Training Requirements
By October 31, 2010, OMH, OMRDD, and OASAS will establish minimum training requirements for all members of the boards of directors or trustees of covered agencies. Among other areas, the training must cover the fiduciary responsibilities of being a board member or trustee and shall provide members with the tools and best practices necessary to effectively serve in such capacity.” SB 5596 §§ 2, 3, 5. Currently, no minimum training requirements are established.

Reporting Requirements
Once the new regulations become effective, the director, chairperson, or president of a covered agency must provide an annual list to OMH, OMRDD, or OASAS, including:

  • The names and addresses of the current members of the board of directors or trustees; and
  • The last date that each member or trustee completed the training requirements.

SB 5596 §§ 2, 3, 5.

The law currently requires an annual list with only the names and addresses of board members and trustees.

Emergency Preparation
The commissioners of OMH, OMRDD, and OASAS shall issue rules and regulations that will require the boards of directors of covered agencies to

adopt policies and guidelines with regard to operating procedures in the event of emergency situations affecting the health or safety of individuals with disabilities served by the agency or the fiscal viability or integrity of the agency.
SB 5596 §§ 1, 4, 6.


Corporations or facilities under the jurisdiction of OMH or OMRDD that fail to furnish the required annual list shall be removed from consideration for recertification.

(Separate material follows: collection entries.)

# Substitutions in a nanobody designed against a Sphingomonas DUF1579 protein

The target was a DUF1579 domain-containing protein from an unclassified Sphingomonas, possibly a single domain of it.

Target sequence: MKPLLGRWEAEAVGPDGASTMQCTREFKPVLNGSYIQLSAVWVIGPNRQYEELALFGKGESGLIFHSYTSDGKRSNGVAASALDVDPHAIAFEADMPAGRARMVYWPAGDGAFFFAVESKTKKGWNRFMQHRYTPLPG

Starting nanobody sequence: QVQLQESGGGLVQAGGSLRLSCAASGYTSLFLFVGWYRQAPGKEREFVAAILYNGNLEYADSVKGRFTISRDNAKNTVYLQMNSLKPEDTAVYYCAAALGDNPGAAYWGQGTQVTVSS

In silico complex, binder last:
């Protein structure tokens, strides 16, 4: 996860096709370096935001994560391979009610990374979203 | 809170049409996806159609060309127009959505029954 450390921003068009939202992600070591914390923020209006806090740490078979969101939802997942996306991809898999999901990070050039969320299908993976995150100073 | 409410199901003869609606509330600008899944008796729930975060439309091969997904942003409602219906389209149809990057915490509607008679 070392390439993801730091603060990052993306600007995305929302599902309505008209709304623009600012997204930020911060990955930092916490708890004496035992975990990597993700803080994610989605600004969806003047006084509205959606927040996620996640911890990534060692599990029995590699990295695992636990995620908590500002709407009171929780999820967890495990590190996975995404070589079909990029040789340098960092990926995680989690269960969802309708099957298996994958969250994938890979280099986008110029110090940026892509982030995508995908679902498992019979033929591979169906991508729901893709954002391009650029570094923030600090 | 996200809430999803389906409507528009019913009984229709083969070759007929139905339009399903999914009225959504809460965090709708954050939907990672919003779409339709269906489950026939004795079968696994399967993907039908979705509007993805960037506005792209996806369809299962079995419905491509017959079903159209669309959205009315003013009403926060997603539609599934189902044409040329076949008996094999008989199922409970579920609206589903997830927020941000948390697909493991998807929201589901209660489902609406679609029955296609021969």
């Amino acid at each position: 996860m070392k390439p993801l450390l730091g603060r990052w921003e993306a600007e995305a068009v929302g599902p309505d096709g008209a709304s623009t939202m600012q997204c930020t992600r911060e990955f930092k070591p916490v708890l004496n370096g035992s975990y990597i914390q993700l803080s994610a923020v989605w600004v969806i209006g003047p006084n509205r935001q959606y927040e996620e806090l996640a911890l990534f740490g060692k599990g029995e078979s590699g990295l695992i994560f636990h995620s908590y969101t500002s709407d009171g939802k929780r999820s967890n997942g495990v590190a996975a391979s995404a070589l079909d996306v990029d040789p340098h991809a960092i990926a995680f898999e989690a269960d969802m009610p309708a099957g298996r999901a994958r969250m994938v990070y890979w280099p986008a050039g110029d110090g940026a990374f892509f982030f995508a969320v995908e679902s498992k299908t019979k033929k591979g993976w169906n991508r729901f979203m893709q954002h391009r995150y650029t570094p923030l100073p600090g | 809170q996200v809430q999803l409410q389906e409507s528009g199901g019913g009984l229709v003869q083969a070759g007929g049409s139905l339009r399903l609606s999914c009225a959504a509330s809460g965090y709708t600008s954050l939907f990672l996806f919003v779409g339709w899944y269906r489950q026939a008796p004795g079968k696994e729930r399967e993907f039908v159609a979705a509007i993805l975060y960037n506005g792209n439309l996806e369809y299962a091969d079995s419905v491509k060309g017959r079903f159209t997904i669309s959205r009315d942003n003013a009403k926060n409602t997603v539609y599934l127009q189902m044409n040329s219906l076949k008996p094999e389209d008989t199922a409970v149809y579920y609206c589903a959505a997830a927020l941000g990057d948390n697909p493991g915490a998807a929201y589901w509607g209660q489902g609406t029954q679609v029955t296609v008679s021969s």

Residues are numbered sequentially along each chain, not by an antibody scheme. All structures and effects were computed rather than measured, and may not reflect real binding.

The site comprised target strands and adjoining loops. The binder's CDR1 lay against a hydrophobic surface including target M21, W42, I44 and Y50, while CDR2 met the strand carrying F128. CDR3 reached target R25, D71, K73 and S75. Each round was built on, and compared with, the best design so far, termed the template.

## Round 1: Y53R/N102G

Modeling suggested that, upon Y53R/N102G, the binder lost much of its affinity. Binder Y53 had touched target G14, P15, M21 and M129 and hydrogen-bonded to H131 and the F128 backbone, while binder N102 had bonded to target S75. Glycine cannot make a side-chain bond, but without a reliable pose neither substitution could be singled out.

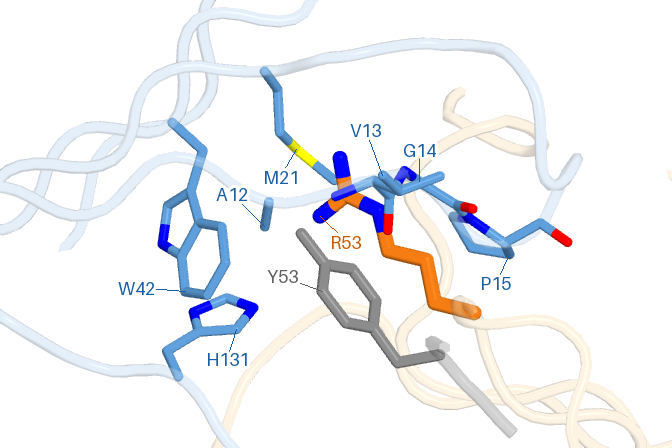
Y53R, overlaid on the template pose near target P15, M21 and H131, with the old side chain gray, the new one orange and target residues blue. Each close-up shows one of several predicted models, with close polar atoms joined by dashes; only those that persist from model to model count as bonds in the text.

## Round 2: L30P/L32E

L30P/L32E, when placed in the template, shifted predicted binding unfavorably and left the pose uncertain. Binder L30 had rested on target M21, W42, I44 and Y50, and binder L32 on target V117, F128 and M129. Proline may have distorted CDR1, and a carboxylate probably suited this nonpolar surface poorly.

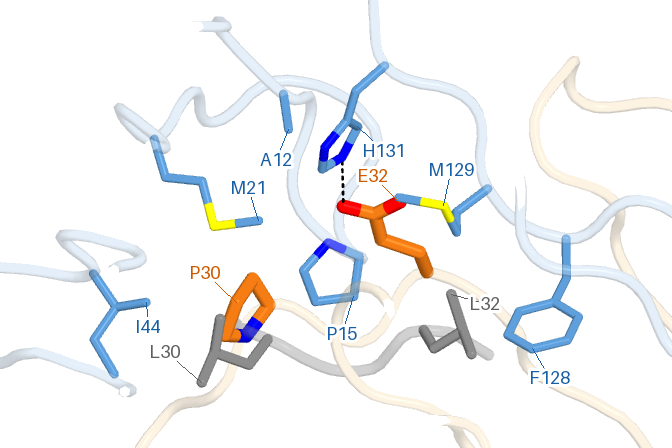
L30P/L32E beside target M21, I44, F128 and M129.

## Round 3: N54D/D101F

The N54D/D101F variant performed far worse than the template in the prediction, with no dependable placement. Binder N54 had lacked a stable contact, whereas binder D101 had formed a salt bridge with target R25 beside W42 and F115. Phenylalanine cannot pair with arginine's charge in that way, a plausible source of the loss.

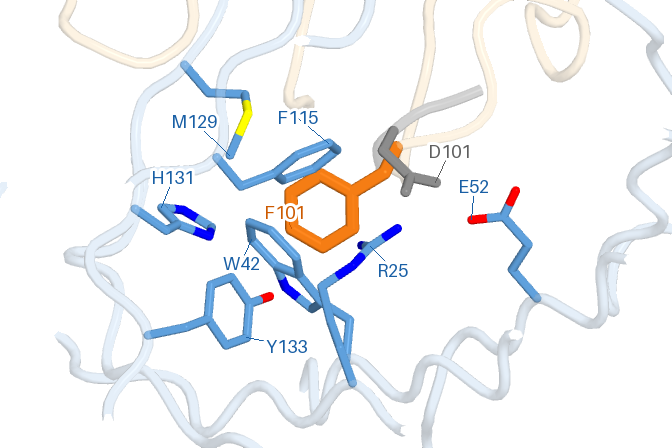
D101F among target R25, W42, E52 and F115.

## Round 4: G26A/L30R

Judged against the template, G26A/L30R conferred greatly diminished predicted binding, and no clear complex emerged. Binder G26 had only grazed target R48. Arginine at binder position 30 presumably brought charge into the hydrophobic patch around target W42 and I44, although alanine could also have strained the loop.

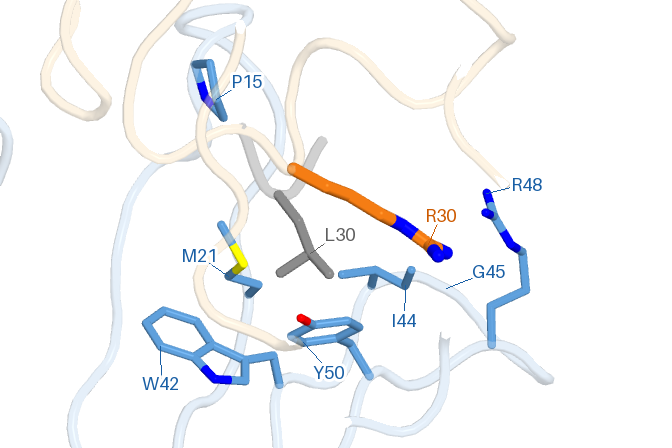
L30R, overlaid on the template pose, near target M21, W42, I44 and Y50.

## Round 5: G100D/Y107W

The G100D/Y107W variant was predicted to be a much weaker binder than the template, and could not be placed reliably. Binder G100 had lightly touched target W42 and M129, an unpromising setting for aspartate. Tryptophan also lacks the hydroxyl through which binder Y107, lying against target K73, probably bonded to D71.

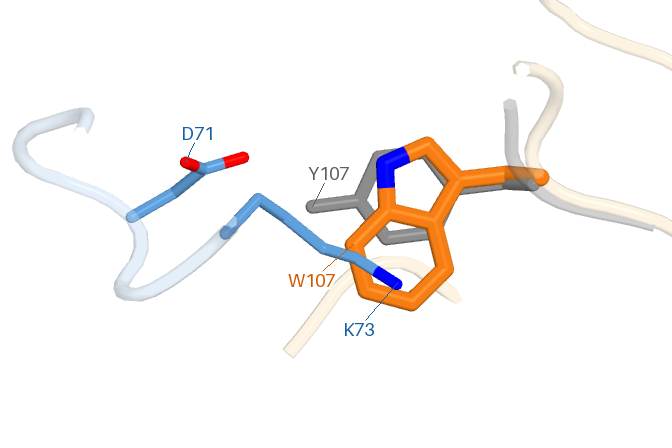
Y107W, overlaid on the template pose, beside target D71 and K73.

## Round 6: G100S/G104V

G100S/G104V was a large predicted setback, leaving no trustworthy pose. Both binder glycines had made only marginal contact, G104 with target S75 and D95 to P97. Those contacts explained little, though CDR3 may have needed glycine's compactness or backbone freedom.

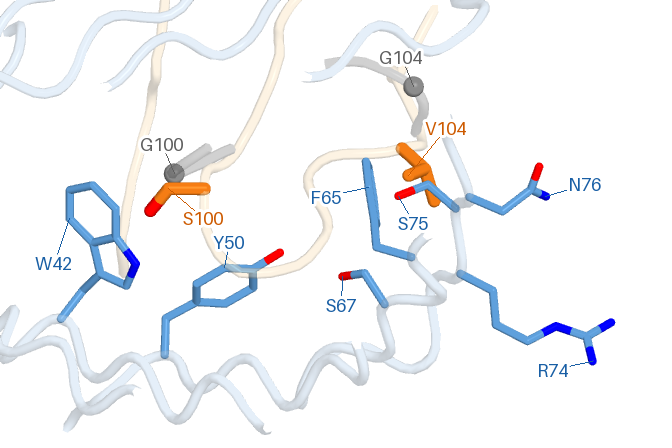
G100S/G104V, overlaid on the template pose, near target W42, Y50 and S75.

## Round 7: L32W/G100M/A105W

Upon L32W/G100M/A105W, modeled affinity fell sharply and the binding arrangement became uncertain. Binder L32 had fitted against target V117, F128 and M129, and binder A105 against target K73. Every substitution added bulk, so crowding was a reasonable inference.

SB 5596 §§ 2, 3. Corporations under the jurisdiction of OASAS that fail to furnish the required annual list may be removed from consideration for recertification or refunding. SB 5596 § 5.

What Should You Do?

Senate Bill 5596 is currently before the Senate Committee on Mental Health and Developmental Disabilities. Be aware that if the bill passes, the new provisions will become effective on the 90th day after it becomes law. To comply with the new requirements, covered agencies should:

  • Become acquainted with the minimum training requirements that will be issued by OMH, OMRDD, and OASAS, and ensure that training is completed as soon as possible for all new board members, as well as existing members who have not yet completed comparable training.
  • Timely furnish to the commissioner of the relevant office an annual list of names, addresses, and training completion dates for all current board members and trustees.
  • Design and implement operating procedures to be used in emergency situations, or update existing operating procedures as necessary.